Hala Abdel Aal, seorang pemuda berusia 20 tahun, merupakan salah satu dari ribuan orang yang menunggu di jalan untuk menggapai kembali rumahnya. “Saya tidak percaya saya akhirnya kembali ke Gaza. Saya telah menunggu hari ini selama lebih dari setahun,” katanya. Harapan dan tekad Abdel Aal untuk membangun kembali kotanya tetap kuat meskipun ia menyaksikan kerusakan yang terjadi. “Kota ini adalah yang tercinta. Kami akan membangunnya kembali dengan tangan kami sendiri,” ungkapnya, menunjukkan semangat juang yang tak padam.

Di sinilah para pengungsi menghadapi perjalanan yang sulit dan panjang. Meskipun jarak tempuhnya jauh, banyak dari mereka memilih untuk berjalan kaki daripada menggunakan kendaraan. Alasan utamanya adalah biaya transportasi yang tinggi dan kendala di pos pemeriksaan yang menyita waktu. Atas pilihan tersebut, Ataf Al-Saada, seorang wanita berusia 50 tahun yang berjalan lebih dari tujuh jam hanya untuk kembali ke putrinya, menyatakan, “Kegembiraan untuk kembali jauh lebih besar daripada rasa lelah.”

Namun, perjalanan ini tidaklah mudah. Ali Bakr, yang mengandalkan kruk akibat cedera, tetap nekat melanjutkan langkahnya kembali ke Kota Gaza. Kesedihan dan penderitaan yang dialaminya selama pengungsian tidak menghentikan semangatnya. “Saya sudah cukup menderita. Hari ini, kami akhirnya kembali,” ujarnya, seolah tak mengenal batasan yang menghalangi langkahnya.

Di tengah perayaan dan haru, muncul rasa kepedihan yang mengiringi perjalanan mereka. Banyak yang kembali ke rumah dengan kehilangan yang mendalam. Abdullah Mahmoud mengingat saat-saat pahit ketika ia dipaksa untuk mengungsi, bahkan saat konflik sedang berkecamuk. “Hari ini, saya merasa seperti terlahir kembali,” ujarnya, menggambarkan kontras antara rasa bahagia dan luka lama.

Dalam kerumunan yang penuh harapan ini, Umm Ahmad, seorang ibu yang sudah lebih dari 15 bulan tidak melihat anaknya, menunggu dengan cemas. “Saya sangat takut,” katanya, matanya melotot, berharap anaknya muncul di antara kerumunan.
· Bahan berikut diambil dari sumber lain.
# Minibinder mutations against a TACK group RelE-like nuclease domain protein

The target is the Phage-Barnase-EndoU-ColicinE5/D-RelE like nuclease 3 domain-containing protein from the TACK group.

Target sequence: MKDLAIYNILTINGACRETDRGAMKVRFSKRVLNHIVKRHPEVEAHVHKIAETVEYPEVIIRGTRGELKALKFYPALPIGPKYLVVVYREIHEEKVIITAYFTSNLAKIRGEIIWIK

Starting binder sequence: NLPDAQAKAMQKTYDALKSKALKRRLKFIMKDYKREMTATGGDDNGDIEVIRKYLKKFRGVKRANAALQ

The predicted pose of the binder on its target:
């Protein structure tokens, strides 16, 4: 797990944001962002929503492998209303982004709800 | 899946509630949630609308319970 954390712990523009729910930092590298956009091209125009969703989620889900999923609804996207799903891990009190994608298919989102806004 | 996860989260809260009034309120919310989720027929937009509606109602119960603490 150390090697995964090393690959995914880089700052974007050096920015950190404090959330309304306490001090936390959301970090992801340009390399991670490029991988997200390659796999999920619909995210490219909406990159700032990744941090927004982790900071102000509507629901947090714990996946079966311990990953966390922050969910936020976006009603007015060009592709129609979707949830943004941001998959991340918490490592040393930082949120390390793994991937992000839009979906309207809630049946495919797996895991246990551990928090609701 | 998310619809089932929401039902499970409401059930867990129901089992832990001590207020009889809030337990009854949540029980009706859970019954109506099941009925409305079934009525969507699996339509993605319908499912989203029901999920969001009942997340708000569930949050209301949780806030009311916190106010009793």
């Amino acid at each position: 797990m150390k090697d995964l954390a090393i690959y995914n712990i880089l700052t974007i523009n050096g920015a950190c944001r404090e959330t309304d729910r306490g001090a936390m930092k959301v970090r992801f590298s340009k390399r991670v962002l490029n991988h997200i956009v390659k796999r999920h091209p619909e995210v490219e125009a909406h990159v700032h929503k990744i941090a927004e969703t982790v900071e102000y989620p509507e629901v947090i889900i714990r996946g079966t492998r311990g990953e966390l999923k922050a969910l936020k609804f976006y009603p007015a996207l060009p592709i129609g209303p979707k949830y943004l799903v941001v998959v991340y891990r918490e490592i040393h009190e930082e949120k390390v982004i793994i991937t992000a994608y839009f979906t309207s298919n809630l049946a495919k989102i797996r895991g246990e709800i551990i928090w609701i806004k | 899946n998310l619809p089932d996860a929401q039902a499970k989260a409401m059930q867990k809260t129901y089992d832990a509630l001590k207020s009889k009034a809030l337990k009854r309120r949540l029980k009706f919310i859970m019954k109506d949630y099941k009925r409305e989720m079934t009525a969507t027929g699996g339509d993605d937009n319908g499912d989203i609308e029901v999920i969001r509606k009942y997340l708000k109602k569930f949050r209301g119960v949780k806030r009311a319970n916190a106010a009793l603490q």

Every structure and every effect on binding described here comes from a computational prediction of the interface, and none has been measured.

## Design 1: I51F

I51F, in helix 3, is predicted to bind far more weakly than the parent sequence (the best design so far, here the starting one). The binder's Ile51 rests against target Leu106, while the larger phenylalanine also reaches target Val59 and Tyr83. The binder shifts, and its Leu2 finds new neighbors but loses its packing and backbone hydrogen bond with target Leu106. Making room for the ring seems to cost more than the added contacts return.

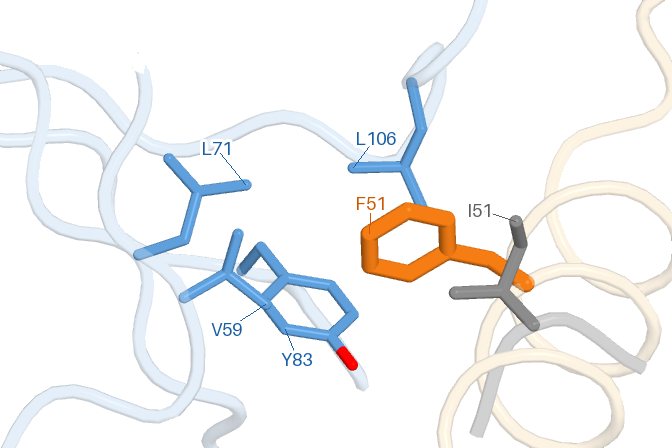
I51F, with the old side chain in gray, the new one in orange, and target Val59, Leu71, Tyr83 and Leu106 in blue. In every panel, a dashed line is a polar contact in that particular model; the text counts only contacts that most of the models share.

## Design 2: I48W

Sebuah harapan yang tidak pasti meringankan kesedihannya di tengah kegembiraan umum.

Yara Al-Joju, seorang gadis muda, mengisahkan kepedihan kehilangan yang menyelimutinya. “Kakak saya yang berjuang melawan kanker seharusnya ada di sini, ia meninggal sebulan yang lalu. Saya sangat berharap ia bisa melihat hari ini,” ucapan tersebut mengalir dari bibirnya dengan air mata yang tak tertahan.
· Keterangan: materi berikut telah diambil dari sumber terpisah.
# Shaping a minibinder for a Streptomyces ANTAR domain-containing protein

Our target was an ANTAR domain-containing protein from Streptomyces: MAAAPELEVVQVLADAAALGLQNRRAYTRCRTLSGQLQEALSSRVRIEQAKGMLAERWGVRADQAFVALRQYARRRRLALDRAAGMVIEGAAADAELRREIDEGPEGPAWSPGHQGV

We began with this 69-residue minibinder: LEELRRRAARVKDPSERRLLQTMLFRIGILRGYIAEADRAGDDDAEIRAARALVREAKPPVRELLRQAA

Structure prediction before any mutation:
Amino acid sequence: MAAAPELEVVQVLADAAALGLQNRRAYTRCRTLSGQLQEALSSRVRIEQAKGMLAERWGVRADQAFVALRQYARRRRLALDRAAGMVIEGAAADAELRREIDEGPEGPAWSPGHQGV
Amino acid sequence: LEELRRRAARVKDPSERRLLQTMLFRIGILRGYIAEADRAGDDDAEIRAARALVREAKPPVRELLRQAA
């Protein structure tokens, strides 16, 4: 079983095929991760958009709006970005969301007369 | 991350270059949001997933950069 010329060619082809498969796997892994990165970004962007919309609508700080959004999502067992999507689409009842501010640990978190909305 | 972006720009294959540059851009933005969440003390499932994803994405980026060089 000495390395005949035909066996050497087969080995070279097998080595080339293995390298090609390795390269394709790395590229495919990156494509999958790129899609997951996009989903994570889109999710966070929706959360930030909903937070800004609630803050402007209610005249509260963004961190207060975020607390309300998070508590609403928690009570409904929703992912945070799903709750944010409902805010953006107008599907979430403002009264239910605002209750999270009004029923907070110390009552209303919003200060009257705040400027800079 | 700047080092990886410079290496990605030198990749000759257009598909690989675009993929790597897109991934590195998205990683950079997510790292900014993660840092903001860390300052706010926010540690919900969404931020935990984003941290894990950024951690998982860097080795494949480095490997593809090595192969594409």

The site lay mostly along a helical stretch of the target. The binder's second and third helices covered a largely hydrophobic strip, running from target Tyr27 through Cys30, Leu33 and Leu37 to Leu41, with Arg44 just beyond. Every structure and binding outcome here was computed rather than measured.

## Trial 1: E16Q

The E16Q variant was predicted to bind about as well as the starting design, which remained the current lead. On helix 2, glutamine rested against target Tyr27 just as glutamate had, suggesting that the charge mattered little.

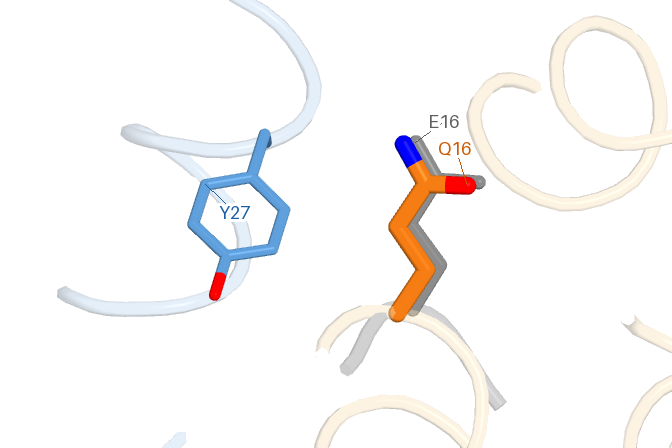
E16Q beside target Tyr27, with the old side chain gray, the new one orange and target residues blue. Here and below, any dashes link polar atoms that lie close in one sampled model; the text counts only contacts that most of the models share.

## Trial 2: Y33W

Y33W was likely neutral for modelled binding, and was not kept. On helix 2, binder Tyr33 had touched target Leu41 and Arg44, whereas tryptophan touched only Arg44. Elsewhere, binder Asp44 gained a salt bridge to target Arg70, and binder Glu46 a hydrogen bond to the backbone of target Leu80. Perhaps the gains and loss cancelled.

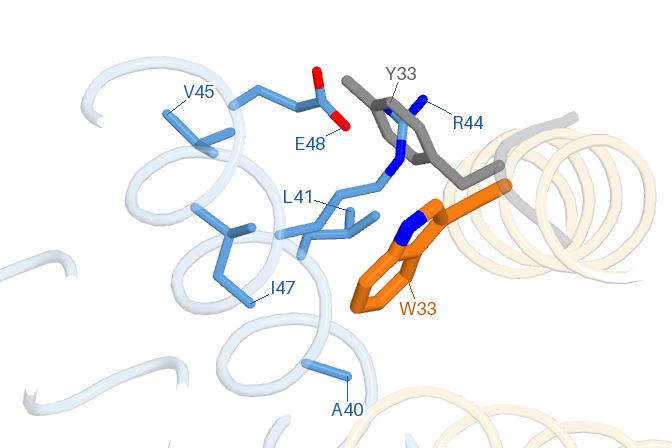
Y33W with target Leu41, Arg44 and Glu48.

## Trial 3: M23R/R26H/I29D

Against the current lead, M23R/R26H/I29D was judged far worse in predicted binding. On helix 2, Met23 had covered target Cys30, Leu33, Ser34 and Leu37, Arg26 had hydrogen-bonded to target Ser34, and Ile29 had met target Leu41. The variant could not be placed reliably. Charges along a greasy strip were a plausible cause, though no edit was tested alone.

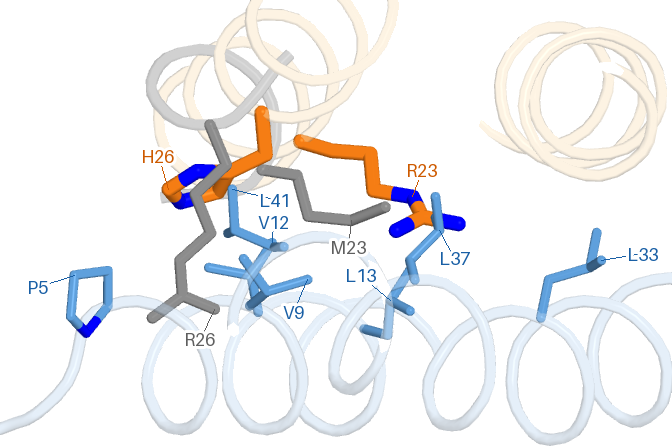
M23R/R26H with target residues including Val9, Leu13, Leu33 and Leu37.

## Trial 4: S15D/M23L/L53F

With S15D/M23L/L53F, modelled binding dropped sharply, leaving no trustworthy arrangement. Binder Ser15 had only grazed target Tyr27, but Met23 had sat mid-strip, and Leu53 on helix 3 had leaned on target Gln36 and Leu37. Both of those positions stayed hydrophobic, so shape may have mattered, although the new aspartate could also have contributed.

Kisah-kisah ini adalah cerminan dari luka yang mendalam di hati warga Gaza. Jawad Mohammad, yang kehilangan ibunya tak lama setelah pengungsian, berbagi rasa sakitnya. “Saya tidak sempat mengucapkan selamat tinggal. Sekarang saya hanya bisa mengunjungi makamnya,” sesalnya dengan suara berat.

Kembali ke rumah di tengah puing-puing yang tersisa adalah perjalanan yang sarat dengan air mata, tekad, dan kehilangan. Warga Gaza, meskipun dikelilingi oleh kehampaan, berpegang pada harapan bahwa mereka dapat membangun kembali, merajut masa depan dari sisa-sisa yang tersisa. Kembali ke tanah air bukan hanya sekadar perjalanan fisik, tetapi juga perjalanan emosi yang mendalam, di mana mereka mengukir harapan di antara reruntuhan.